───── Source records

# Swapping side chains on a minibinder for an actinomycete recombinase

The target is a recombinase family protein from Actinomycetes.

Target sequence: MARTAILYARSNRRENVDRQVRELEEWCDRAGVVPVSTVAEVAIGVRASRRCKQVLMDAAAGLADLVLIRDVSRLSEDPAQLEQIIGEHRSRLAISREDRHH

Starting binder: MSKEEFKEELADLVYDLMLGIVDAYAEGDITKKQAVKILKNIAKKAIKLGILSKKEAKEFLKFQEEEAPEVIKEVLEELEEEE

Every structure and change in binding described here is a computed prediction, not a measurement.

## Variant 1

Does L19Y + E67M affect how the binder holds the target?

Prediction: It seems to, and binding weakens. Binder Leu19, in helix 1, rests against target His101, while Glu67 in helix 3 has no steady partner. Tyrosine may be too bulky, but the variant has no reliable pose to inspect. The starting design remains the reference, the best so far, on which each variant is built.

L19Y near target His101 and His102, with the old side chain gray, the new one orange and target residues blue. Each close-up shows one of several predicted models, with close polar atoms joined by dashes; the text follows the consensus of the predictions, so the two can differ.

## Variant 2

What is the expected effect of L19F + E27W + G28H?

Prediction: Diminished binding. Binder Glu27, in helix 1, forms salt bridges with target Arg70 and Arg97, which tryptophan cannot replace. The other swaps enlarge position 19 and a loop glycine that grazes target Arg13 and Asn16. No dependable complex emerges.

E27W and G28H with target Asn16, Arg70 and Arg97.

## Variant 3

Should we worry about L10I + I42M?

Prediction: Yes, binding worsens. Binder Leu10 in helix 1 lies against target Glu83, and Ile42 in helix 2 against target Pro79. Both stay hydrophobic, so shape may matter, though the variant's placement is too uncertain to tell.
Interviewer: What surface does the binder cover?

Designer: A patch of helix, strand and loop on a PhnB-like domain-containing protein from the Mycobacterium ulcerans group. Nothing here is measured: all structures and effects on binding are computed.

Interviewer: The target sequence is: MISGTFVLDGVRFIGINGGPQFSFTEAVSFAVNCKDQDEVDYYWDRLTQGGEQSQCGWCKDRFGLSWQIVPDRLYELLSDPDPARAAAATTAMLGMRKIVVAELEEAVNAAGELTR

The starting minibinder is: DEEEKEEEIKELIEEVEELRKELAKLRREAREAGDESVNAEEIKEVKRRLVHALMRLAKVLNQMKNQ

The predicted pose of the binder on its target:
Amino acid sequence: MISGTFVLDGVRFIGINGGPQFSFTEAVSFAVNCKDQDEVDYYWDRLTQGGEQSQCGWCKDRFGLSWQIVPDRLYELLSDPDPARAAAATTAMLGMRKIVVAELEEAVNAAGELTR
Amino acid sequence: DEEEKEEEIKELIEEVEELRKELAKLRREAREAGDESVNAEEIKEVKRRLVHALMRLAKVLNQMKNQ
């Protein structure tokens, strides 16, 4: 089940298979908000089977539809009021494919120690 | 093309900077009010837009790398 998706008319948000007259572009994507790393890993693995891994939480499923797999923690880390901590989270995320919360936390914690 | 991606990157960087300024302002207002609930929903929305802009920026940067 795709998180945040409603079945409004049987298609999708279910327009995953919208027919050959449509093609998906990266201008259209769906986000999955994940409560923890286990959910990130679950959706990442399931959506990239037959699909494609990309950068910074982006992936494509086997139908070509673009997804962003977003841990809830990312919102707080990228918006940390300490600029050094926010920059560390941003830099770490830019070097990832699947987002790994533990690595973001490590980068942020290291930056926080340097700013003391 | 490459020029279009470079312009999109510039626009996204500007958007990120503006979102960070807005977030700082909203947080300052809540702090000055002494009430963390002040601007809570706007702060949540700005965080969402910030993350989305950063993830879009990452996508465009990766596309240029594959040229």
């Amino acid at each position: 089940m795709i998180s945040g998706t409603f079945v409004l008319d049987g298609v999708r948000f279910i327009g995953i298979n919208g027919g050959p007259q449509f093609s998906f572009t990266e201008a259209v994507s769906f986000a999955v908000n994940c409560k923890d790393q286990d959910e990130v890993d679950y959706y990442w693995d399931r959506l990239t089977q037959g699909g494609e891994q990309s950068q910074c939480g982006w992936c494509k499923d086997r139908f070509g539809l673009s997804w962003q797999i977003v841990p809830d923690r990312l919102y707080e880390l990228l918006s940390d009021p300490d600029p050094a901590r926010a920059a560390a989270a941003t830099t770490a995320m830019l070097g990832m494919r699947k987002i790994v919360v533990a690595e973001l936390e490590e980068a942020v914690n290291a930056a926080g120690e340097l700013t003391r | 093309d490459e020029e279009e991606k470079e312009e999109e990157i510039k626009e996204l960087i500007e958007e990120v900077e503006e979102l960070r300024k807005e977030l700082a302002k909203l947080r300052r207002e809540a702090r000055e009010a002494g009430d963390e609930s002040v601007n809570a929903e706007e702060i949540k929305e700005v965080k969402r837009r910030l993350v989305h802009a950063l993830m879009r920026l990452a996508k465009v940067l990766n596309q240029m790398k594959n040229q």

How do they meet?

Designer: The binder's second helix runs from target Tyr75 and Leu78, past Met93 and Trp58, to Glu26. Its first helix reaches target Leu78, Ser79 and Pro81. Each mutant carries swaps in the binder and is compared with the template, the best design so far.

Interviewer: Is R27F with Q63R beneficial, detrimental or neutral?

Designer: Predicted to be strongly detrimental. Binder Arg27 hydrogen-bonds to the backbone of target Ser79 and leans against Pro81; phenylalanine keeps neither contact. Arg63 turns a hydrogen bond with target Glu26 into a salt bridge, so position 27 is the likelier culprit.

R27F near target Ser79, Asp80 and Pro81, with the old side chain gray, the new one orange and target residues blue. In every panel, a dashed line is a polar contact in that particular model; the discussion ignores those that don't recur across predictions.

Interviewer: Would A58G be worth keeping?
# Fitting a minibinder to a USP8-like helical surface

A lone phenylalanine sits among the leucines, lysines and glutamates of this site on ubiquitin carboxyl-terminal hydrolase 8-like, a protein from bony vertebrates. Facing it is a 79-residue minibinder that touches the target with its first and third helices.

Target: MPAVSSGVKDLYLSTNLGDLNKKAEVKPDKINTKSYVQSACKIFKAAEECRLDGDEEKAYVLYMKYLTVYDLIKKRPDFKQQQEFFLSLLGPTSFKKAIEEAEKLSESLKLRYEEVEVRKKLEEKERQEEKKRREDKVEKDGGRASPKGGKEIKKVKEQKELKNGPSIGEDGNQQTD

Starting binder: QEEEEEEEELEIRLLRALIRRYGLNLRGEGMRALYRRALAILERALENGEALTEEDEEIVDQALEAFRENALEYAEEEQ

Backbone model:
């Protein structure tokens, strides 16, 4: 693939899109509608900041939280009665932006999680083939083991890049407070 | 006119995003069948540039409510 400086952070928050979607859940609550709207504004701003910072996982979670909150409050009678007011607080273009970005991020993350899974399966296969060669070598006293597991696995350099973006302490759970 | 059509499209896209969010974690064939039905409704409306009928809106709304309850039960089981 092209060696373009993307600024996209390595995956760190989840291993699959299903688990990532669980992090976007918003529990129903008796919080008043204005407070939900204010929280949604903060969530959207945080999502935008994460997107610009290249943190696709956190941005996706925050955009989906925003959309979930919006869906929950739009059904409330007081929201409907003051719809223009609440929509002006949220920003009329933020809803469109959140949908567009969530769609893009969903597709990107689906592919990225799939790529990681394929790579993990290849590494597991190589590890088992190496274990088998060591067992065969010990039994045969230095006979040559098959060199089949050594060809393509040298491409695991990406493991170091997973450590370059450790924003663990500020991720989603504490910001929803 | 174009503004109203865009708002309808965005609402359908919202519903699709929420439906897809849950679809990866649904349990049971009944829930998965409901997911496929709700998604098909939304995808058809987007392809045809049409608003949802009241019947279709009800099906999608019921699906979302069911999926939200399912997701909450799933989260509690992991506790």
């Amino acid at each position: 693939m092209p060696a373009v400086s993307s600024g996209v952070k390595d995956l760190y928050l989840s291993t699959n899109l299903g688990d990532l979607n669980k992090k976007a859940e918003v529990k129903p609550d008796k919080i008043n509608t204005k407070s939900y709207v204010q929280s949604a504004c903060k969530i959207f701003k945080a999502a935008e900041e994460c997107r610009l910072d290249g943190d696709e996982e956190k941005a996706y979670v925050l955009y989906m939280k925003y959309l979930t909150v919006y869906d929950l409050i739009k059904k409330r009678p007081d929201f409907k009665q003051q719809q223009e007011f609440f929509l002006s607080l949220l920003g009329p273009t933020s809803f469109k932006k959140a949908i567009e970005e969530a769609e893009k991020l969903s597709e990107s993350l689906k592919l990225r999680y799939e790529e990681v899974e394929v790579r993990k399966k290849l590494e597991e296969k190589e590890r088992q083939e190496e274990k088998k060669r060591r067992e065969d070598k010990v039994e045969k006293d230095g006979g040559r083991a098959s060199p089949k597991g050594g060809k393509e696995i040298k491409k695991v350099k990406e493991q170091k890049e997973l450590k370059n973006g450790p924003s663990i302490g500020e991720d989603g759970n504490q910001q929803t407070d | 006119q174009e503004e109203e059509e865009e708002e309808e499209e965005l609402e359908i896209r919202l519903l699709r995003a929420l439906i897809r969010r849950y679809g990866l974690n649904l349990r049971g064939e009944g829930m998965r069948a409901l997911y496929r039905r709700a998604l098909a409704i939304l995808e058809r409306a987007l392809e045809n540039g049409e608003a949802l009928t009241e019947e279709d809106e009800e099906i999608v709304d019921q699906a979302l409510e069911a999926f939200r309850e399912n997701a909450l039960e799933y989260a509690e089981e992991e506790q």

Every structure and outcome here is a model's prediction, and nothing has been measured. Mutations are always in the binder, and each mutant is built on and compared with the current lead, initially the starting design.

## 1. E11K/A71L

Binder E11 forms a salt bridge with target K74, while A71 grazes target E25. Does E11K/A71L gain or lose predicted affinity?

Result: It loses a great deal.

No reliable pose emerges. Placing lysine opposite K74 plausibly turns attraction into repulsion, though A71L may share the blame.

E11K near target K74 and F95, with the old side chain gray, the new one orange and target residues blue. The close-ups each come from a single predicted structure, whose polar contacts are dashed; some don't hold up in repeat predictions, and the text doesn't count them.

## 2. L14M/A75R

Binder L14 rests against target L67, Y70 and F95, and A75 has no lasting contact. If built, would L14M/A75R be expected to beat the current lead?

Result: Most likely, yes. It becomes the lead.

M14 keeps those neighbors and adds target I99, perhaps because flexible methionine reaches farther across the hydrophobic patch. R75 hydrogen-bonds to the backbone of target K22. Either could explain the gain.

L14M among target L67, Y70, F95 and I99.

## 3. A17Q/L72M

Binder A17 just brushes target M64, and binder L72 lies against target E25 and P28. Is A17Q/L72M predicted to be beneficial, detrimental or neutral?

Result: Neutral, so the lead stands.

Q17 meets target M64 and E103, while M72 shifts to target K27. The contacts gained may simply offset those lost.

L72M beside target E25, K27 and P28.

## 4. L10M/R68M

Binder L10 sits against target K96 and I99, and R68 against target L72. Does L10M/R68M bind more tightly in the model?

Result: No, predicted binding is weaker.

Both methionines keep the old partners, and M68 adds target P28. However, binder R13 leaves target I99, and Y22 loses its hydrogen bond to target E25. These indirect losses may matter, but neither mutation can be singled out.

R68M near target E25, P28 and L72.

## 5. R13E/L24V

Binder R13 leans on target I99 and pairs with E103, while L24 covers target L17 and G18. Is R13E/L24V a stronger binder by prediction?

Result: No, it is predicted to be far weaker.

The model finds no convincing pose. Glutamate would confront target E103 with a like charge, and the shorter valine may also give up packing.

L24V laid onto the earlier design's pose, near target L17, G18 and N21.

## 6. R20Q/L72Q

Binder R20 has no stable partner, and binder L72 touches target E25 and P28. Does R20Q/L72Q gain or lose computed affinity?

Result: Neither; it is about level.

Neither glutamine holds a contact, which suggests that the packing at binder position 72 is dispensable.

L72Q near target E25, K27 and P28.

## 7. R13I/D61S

──────────

Output exactly the lines of the records from the first through the one bearing "## Variant 2", both ends included.

** Result for this exercise **
# Swapping side chains on a minibinder for an actinomycete recombinase

The target is a recombinase family protein from Actinomycetes.

Target sequence: MARTAILYARSNRRENVDRQVRELEEWCDRAGVVPVSTVAEVAIGVRASRRCKQVLMDAAAGLADLVLIRDVSRLSEDPAQLEQIIGEHRSRLAISREDRHH

Starting binder: MSKEEFKEELADLVYDLMLGIVDAYAEGDITKKQAVKILKNIAKKAIKLGILSKKEAKEFLKFQEEEAPEVIKEVLEELEEEE

Every structure and change in binding described here is a computed prediction, not a measurement.

## Variant 1

Does L19Y + E67M affect how the binder holds the target?

Prediction: It seems to, and binding weakens. Binder Leu19, in helix 1, rests against target His101, while Glu67 in helix 3 has no steady partner. Tyrosine may be too bulky, but the variant has no reliable pose to inspect. The starting design remains the reference, the best so far, on which each variant is built.

L19Y near target His101 and His102, with the old side chain gray, the new one orange and target residues blue. Each close-up shows one of several predicted models, with close polar atoms joined by dashes; the text follows the consensus of the predictions, so the two can differ.

## Variant 2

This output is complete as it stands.